In Florida, product liability claims, workers’ compensation claims, and car accidents without serious injuries are all “no-fault” claims. The elements of a no-fault claim depend on the particular claim, and they are different from the elements listed above.
What Is a Lawsuit?
A lawsuit is a way of enforcing your claim or, put another way, turning an abstract claim into money. A lawsuit occurs when you bring a claim to a court for adjudication. The process culminates with a court hearing known as a trial, in which the court resolves the dispute by imposing a solution on the parties. A lawsuit proceeds through the following stages.
Stage 1: Complaint, Service of Process, and Answer: The Initial Exchange
The complainant (known as the “plaintiff”) starts off the lawsuit by filing a formal Complaint with the court. The defendant responds by filing an Answer.

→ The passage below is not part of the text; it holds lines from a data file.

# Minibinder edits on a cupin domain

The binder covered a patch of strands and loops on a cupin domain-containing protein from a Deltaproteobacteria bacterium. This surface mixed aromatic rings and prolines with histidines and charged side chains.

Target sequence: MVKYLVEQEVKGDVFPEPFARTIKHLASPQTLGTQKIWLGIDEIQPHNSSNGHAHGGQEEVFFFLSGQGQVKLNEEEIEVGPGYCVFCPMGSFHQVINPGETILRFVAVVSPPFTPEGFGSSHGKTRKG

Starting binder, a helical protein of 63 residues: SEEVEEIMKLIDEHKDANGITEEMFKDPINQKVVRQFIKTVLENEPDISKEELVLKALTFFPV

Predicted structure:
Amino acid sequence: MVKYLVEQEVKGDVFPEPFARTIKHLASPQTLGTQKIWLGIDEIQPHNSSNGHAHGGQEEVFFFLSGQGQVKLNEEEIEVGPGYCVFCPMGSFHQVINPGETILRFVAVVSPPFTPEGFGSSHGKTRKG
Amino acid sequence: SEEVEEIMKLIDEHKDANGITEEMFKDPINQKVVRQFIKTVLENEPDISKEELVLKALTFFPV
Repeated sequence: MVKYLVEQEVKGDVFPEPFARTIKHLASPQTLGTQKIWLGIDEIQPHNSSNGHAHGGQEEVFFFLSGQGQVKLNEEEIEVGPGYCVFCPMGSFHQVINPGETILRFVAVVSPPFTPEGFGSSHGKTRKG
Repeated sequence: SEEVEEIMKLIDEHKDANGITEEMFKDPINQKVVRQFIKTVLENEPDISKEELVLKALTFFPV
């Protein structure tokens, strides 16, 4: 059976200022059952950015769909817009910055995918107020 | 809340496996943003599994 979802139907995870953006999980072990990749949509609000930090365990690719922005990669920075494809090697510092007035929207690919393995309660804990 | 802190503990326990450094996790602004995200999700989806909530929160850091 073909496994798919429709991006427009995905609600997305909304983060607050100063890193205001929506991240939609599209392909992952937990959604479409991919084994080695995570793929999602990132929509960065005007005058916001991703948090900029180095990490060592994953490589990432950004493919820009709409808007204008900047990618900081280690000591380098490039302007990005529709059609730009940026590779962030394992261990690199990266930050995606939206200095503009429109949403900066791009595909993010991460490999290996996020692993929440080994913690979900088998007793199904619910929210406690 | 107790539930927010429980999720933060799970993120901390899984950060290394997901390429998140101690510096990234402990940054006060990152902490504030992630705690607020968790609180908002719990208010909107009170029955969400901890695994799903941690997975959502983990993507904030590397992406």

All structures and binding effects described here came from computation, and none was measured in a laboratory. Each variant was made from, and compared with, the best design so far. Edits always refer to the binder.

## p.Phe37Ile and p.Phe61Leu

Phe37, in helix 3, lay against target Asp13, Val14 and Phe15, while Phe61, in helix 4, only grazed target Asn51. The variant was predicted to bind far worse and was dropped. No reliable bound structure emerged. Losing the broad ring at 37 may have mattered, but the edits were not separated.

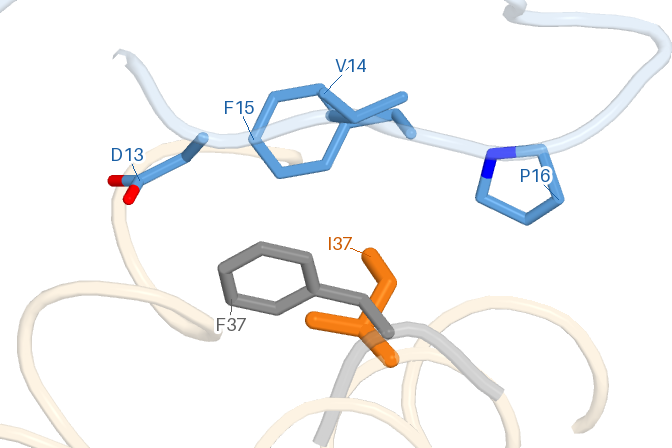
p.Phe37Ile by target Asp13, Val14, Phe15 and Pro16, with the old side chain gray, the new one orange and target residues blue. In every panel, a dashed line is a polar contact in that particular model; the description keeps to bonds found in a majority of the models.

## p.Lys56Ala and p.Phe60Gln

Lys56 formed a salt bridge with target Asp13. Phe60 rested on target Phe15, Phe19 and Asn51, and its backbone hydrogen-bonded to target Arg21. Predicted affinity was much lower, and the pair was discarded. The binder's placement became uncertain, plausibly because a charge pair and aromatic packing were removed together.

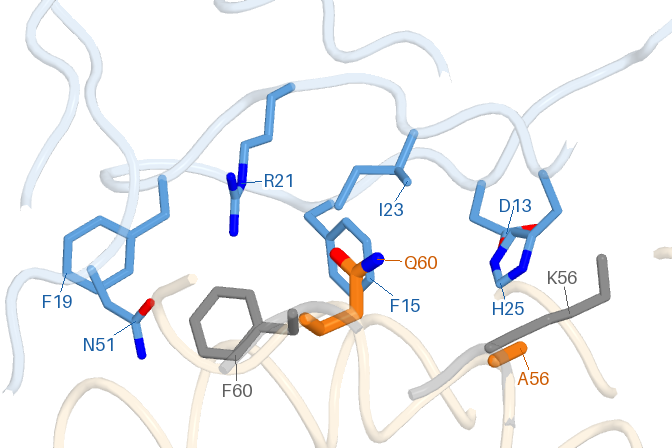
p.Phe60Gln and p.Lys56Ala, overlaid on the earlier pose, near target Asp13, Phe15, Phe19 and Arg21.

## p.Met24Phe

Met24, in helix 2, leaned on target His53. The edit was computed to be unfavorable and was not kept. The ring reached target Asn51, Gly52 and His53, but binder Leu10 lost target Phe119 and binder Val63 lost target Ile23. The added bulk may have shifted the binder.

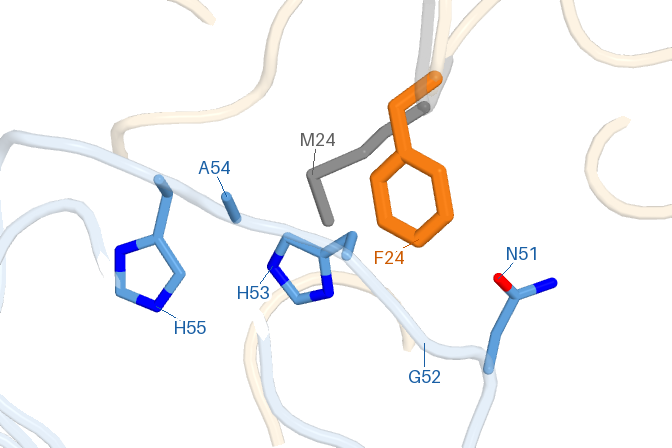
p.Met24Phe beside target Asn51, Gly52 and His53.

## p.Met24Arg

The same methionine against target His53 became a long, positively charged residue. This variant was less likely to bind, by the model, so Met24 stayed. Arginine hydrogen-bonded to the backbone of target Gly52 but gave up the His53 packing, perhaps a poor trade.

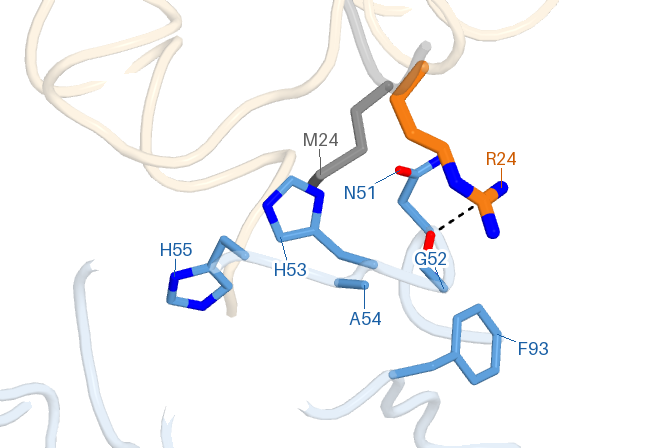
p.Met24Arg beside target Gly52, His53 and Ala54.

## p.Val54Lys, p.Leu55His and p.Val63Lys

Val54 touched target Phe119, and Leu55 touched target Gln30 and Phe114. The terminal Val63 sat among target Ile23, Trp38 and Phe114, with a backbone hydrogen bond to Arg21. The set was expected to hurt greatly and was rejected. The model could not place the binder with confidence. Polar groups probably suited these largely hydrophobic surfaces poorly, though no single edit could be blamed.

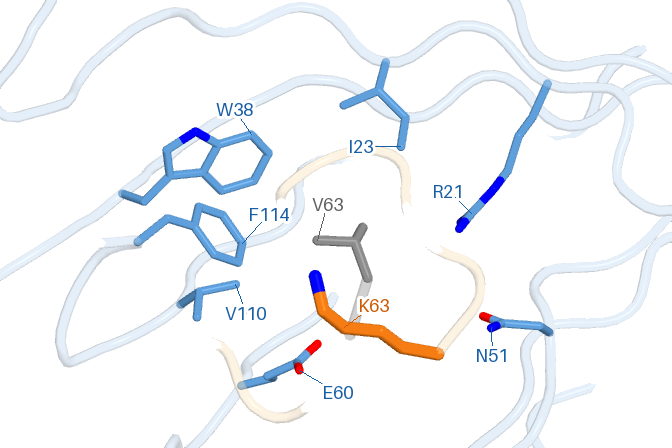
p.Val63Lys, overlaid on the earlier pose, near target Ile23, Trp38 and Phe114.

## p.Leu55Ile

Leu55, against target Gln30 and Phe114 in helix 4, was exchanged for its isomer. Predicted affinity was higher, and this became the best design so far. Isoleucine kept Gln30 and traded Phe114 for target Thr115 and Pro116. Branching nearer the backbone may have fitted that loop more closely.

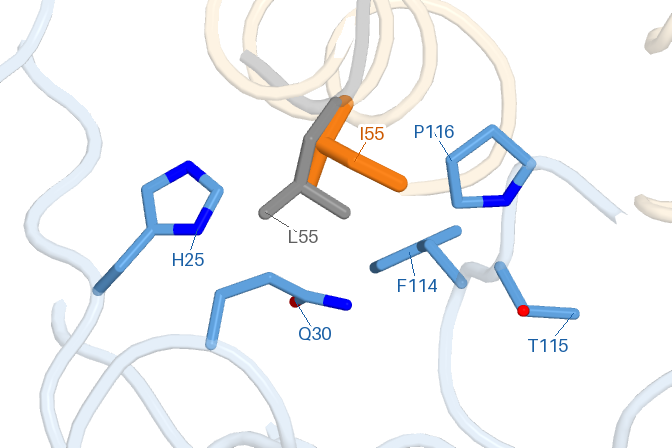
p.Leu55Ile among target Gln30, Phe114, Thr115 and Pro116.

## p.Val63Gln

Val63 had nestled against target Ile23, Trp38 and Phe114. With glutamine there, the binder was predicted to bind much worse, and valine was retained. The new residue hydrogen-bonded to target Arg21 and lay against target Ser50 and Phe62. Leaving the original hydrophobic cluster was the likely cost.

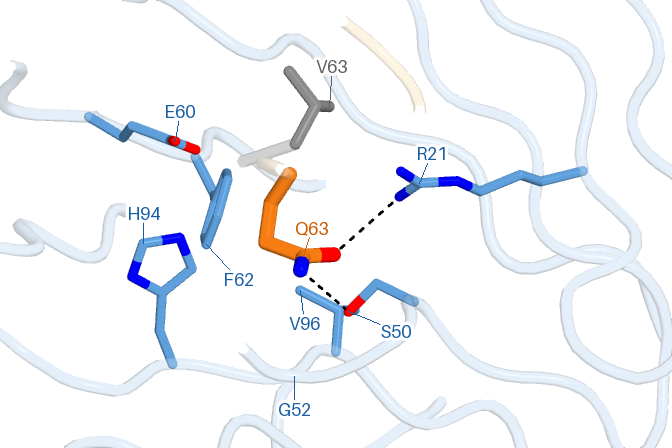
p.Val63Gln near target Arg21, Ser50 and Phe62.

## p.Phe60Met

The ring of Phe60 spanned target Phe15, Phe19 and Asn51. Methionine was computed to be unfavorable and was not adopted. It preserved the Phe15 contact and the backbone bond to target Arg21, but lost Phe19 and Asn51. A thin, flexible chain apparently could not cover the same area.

Stage 2: The Pre-Trial Discovery Process
Pre-trial discovery is a court-supervised process by which each party collects evidence that is in the other party’s possession. Sometimes a party might demand evidence in possession of a third party.
The following four forms of evidence are prevalent:
- Depositions: Out-of-court, under-oath testimony by live witnesses.
- Interrogatories: Written answers to questions from the other party. The answers must be truthful or risk perjury liability.
- Requests for Evidence: This can include requests for copies of documents, requests for access to physical evidence, etc.
- Requests for Admissions: Requests for admissions to facts that the requesting party doesn’t want to waste time proving. This simplifies a trial.
A court can order a party to cooperate with the discovery process.
Stage 3: Pleadings and Motions
Pleadings and motions are formal ways that parties ask the court to do something. A defendant might, for example, file a Motion to Dismiss asking the court to terminate the lawsuit for lack of evidence.
Stage 4: Trial
A trial involves at least one hearing. The parties will call witnesses, cross-examine each other’s witnesses, present evidence, and make arguments. Usually, the court will impose a solution on the parties with the assistance of a jury.
Stage 5: Appeal
In a minority of cases, a party dissatisfied with an adverse outcome will appeal a verdict. You must have grounds to file an appeal.
When Claims Turn into Lawsuits
Whether plaintiffs or defendants, most parties prefer to settle a claim out of court. An out-of-court settlement is usually quicker, easier, and less expensive. Nevertheless, plaintiffs often file lawsuits for strategic reasons, even when they still hope to resolve their claim through settlement.
The primary reasons why plaintiffs file lawsuits are:
- To gain bargaining power by proving to the defendant that you “mean business”;
- To gain access to the pre-trial discovery process so you can demand evidence that is in the defendant’s possession; or
- To beat the statute of limitations deadline for filing a lawsuit.
Even when a party files a lawsuit, the case is eventually settled most of the time. A plaintiff can withdraw a lawsuit at any time before a final verdict, and the defendant will demand such withdrawal as a condition of settlement.
Alternative Dispute Resolution (ADR)
Most claims are resolved using one of the following three means of ADR:
- Negotiation: Two-party negotiations settle more than half of all personal injury claims.
- Mediation: In mediation, the parties recruit a neutral third party to help them settle their dispute amicably. Courts often offer mediators.
- Arbitration: An arbitrator is a “rent-a-judge.” Parties typically select arbitrators for their expertise in the subject matter of the dispute.
Courts strongly encourage parties to engage in ADR because it reduces the court’s workload.
Do You Need a Personal Injury Lawyer?
It is unlikely that you will be able to resolve a large claim or a lawsuit without a lawyer. The irony here is that the better your lawyer’s reputation for winning in court, the more likely the opposing party is to prefer a settlement. If you hire a personal injury lawyer, you will owe nothing in legal fees unless you win your claim.